Around the world, there are thousands of companies looking to nimbly deploy their resources in the most efficient way, for the highest returns. Some even possess a degree of power to bend the rules in their favour. But whether in an autocracy or a democracy, no company writes the rules, and profits can never be made independent of the economy.

Unfortunately, the forecasts for the world economy aren’t glittering. Last week, IMF managing director Kristalina Georgieva said she expects global output to expand at an average annual rate of around 3 per cent over the next five years. That’s the weakest estimate for medium-term growth since 1990, when the modern era of globalisation started to take hold.

This doesn’t mean conditions were entirely benign until very recently – since the financial crisis, the IMF has repeatedly downgraded its growth forecasts – or that booming economic growth has been a pre-requisite of strong equity returns. Evidently, corporations have been more successful in capturing global growth than societies writ large.

But it is the nature of the more recent obstacles to growth which have some spooked.
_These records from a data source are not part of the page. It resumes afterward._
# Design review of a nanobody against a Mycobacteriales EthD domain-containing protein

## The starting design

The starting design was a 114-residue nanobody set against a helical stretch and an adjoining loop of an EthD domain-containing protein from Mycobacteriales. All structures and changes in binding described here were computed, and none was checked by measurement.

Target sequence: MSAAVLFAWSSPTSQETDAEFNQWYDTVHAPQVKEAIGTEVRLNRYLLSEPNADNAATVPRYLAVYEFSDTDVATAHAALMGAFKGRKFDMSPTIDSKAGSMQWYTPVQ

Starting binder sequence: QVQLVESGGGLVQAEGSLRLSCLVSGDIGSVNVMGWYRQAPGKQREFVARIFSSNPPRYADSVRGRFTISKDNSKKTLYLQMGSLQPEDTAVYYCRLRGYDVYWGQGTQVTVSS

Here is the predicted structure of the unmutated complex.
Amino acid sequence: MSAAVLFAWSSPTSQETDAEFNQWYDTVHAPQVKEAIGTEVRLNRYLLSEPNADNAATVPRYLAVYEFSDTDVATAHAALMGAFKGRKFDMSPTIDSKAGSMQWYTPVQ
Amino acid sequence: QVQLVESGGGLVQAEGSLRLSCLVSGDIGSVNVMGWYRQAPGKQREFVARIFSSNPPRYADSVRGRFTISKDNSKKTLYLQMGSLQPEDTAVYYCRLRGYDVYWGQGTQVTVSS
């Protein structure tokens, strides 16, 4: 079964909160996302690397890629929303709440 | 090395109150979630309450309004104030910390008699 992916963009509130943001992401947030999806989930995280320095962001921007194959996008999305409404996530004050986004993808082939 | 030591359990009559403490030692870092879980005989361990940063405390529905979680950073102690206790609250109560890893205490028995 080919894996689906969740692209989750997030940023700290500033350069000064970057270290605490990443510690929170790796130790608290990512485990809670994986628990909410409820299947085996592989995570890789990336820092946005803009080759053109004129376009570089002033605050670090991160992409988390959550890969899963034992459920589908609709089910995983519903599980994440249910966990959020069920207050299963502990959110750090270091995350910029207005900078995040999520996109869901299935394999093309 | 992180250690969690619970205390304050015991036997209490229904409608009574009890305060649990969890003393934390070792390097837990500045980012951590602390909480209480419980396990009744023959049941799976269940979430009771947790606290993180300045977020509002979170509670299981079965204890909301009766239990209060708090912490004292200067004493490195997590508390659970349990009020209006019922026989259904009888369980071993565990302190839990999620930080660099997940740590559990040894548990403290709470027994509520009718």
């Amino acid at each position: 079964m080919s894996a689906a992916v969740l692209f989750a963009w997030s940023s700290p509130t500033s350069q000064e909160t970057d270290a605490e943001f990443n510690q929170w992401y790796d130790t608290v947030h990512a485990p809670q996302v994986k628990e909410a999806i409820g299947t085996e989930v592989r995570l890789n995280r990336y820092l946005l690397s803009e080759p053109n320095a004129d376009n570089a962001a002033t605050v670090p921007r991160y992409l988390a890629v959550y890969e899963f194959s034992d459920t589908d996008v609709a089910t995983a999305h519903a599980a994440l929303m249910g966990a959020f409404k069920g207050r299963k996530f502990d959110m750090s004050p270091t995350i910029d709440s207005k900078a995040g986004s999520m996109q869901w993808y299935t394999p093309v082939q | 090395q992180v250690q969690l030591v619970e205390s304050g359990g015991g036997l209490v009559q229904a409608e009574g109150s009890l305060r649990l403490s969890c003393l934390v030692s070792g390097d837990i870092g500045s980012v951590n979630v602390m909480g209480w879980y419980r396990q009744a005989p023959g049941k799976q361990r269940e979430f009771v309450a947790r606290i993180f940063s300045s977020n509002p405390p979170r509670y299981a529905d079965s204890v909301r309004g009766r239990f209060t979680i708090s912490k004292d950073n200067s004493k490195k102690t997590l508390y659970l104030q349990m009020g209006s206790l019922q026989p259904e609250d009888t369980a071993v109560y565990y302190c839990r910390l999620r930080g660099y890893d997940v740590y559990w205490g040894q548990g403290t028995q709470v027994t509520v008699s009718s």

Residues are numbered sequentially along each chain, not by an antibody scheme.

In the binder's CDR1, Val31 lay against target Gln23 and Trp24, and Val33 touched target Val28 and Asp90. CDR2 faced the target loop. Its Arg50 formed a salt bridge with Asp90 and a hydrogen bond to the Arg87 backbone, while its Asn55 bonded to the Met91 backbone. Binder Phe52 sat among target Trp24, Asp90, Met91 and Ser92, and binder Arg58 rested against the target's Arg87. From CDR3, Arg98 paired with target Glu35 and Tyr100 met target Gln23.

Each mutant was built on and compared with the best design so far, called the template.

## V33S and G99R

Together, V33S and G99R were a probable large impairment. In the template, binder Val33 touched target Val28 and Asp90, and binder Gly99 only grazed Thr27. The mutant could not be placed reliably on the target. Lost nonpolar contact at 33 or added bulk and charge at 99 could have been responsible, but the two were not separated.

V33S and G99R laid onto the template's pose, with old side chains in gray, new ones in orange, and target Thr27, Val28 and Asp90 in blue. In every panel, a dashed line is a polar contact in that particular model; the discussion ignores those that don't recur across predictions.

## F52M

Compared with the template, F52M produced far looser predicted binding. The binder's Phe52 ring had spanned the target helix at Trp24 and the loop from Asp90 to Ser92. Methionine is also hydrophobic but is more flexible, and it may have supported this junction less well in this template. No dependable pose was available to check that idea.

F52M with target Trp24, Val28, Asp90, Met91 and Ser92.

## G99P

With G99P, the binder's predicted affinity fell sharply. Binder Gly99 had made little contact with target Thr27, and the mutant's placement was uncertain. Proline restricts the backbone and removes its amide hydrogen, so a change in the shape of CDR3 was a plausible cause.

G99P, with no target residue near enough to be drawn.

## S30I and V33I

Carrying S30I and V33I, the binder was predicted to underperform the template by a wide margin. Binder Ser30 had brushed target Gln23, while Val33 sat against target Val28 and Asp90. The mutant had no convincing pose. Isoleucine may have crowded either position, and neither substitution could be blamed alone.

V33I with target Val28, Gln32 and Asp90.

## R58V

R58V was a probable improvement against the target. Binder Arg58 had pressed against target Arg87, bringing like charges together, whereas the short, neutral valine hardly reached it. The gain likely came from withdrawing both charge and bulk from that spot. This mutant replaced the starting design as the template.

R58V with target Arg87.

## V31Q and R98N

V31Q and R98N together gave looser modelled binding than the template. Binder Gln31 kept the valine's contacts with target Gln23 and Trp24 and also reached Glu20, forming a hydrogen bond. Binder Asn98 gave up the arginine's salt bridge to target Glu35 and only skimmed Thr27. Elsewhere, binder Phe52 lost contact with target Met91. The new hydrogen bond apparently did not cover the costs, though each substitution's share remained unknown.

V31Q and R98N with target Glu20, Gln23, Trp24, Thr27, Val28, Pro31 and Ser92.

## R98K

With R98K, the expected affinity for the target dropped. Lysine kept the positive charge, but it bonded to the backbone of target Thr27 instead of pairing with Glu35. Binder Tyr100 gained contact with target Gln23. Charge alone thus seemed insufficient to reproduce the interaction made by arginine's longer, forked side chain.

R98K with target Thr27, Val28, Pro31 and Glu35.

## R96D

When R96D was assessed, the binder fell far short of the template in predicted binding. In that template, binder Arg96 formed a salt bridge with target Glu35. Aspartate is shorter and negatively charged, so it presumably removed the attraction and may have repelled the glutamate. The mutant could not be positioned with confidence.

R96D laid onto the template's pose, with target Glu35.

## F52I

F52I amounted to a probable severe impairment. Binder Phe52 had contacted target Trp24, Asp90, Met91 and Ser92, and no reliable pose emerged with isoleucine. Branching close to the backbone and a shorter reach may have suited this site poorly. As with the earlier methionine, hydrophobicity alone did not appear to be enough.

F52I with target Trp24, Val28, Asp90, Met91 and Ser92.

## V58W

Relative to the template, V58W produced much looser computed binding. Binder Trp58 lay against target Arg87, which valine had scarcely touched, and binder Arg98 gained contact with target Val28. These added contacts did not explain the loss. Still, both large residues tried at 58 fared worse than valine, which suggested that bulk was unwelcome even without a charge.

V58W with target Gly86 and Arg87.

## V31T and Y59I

Georgieva highlighted Russia’s invasion of Ukraine as a threat to “the peace dividend we have enjoyed for the past three decades”, which looks set to add frictions in trade and finance. The World Bank, whose economic projections are even gloomier than the IMF’s, has warned of a “lost decade of growth”.

Given this, it is possible that the next big equity story is more complicated or bleaker than our previous candidates: defence.
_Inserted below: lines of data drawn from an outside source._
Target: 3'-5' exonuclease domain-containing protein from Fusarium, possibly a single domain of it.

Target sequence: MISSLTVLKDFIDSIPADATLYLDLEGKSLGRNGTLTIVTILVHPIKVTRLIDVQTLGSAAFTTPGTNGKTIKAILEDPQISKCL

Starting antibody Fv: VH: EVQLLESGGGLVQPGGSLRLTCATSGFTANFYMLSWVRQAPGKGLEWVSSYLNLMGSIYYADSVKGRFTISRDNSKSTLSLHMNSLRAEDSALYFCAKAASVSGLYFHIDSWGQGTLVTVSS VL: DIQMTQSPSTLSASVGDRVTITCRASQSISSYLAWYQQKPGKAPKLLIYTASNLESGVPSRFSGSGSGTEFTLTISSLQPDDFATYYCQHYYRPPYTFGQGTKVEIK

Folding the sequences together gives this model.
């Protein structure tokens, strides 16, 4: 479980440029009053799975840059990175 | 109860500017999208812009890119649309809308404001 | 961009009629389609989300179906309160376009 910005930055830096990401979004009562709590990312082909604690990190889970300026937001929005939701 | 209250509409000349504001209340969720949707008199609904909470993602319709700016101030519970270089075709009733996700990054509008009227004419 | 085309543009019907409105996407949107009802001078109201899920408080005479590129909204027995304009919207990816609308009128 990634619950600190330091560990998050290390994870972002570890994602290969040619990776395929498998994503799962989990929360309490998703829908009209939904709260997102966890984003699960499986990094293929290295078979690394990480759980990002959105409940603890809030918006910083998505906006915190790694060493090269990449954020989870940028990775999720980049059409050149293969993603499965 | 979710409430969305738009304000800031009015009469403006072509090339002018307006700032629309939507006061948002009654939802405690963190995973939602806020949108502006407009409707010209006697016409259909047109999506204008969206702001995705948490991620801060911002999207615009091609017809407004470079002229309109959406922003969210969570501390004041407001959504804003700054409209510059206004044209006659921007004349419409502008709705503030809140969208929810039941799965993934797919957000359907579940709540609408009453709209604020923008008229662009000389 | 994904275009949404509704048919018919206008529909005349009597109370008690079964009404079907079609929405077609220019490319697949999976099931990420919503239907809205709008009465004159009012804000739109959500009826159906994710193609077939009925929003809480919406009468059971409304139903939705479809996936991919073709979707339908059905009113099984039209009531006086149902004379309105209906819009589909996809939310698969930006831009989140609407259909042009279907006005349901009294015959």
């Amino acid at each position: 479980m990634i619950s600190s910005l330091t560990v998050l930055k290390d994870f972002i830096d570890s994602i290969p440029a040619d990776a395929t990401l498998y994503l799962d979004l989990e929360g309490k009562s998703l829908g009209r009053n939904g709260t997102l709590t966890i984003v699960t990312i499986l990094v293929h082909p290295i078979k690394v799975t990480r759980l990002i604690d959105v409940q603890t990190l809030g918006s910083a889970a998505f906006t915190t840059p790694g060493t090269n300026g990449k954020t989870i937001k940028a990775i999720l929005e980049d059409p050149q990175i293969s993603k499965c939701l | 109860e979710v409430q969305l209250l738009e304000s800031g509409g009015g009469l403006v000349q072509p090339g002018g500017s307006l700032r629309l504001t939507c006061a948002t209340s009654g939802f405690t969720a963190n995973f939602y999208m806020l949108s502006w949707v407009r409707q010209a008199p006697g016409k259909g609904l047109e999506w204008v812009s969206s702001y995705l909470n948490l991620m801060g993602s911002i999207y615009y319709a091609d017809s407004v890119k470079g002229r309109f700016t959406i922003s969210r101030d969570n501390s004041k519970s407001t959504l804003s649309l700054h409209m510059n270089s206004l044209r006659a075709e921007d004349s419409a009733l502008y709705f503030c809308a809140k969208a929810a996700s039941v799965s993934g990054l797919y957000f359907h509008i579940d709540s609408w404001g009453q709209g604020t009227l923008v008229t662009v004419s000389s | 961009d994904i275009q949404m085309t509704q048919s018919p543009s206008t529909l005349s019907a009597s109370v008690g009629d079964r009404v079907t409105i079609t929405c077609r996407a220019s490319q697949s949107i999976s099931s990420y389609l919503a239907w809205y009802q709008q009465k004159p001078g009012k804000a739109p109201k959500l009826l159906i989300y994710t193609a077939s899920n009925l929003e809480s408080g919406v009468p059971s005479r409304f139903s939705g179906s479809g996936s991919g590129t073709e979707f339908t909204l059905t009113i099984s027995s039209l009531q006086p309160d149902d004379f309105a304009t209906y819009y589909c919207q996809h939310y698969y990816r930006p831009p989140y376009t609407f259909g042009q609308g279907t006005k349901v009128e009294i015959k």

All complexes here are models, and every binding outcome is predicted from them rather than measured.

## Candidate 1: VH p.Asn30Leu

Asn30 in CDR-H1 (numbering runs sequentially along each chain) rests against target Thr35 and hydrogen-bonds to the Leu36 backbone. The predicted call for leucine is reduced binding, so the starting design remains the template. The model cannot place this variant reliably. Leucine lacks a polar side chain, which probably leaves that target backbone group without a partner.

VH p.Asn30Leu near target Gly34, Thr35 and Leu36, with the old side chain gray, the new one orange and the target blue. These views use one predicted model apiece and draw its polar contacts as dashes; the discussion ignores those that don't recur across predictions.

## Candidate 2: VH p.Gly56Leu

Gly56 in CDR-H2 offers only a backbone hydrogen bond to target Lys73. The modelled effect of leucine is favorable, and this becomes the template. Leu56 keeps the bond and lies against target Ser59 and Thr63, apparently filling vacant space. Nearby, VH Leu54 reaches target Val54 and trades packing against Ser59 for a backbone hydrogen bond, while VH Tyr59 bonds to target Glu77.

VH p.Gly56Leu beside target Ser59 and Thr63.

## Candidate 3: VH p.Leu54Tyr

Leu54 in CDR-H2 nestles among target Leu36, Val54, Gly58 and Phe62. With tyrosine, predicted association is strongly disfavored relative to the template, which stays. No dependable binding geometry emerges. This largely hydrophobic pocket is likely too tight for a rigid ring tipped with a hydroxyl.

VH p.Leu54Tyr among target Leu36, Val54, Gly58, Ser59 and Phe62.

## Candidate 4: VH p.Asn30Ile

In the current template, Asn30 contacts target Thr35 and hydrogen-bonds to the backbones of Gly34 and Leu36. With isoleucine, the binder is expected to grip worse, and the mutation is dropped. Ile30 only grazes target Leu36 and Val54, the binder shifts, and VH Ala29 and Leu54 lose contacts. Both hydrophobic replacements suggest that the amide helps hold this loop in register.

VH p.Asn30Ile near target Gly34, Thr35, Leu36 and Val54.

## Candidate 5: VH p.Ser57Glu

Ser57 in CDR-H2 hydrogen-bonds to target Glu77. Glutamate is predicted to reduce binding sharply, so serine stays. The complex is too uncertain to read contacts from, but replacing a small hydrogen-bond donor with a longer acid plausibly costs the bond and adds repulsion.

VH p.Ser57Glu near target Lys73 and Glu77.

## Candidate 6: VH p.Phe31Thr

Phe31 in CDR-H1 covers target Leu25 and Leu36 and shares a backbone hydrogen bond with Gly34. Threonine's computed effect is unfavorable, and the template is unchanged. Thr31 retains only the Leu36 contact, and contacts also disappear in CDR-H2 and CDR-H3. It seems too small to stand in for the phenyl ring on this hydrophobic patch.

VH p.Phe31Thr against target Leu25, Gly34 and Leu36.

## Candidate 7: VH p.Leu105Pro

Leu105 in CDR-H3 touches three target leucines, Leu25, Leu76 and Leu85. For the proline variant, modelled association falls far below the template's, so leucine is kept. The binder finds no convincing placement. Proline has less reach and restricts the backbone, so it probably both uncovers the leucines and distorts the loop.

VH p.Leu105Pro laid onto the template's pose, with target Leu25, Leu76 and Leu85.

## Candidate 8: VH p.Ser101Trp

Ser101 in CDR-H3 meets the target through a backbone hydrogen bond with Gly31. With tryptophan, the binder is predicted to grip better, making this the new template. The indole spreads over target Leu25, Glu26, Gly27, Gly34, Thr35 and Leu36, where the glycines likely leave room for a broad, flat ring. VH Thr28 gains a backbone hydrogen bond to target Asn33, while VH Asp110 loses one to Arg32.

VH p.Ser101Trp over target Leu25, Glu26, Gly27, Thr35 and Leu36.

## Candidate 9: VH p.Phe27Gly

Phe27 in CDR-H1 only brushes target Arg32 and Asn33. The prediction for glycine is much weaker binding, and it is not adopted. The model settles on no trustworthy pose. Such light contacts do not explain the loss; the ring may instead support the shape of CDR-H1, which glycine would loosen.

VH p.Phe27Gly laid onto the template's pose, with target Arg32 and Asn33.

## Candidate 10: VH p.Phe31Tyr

More than a year into the conflict, it is hard to see a resolution in Ukraine. Nor is it clear how relations between the US and China begin to thaw. Nor, while we’re at it, how a creaking peace dividend will lead to anything but greater geopolitical tension and more hawkish defence spending. Shares in BAE Systems (BAE), up 84 per cent since the start of 2022, speak volumes about the current trajectory.

However, we shouldn’t be too given to see the very recent past as a guide to the near future. While the impulse for expanded military budgets is heightened, wars are deeply unpopular. Budgetary constraints, particularly in the high-spending democracies of the west, will emerge soon enough.

For this reason alone, defence stocks probably won’t be ultimate winners of the 2020s. Multi-year stock market successes require fewer hard limits to growth.

Enormous growth opportunities combined with corporate vision and a supportive financial backdrop help explain a lot of the most recent paradigm. But that isn’t the whole story, and the best-performing US stocks of the 2010s were a much broader bunch than the Silicon Valley narrative implies. Among their number: orthodontics devices group Align (US:ALGN), aerospace components manufacturer Transdigm (US:TDG) and self-storage real estate investment trust Extra Space Storage (US:EXR).

The UK picture is similar. Since markets bottomed in March 2009, the three best stocks you could have continuously owned have been Games Workshop (GAW), Ashtead (AHT) and 4imprint (FOUR). And yet no one thinks of the past 14 years as the age of the fantasy figurine retailer, equipment rental firm, or the shipper of corporate branded hoodies, pens and coffee mugs.

Often, the most spectacular equity market stories aren’t the biggest or the most richly valued. Sometimes, being brilliant in a humdrum or niche industry is all that’s required to beat the rest.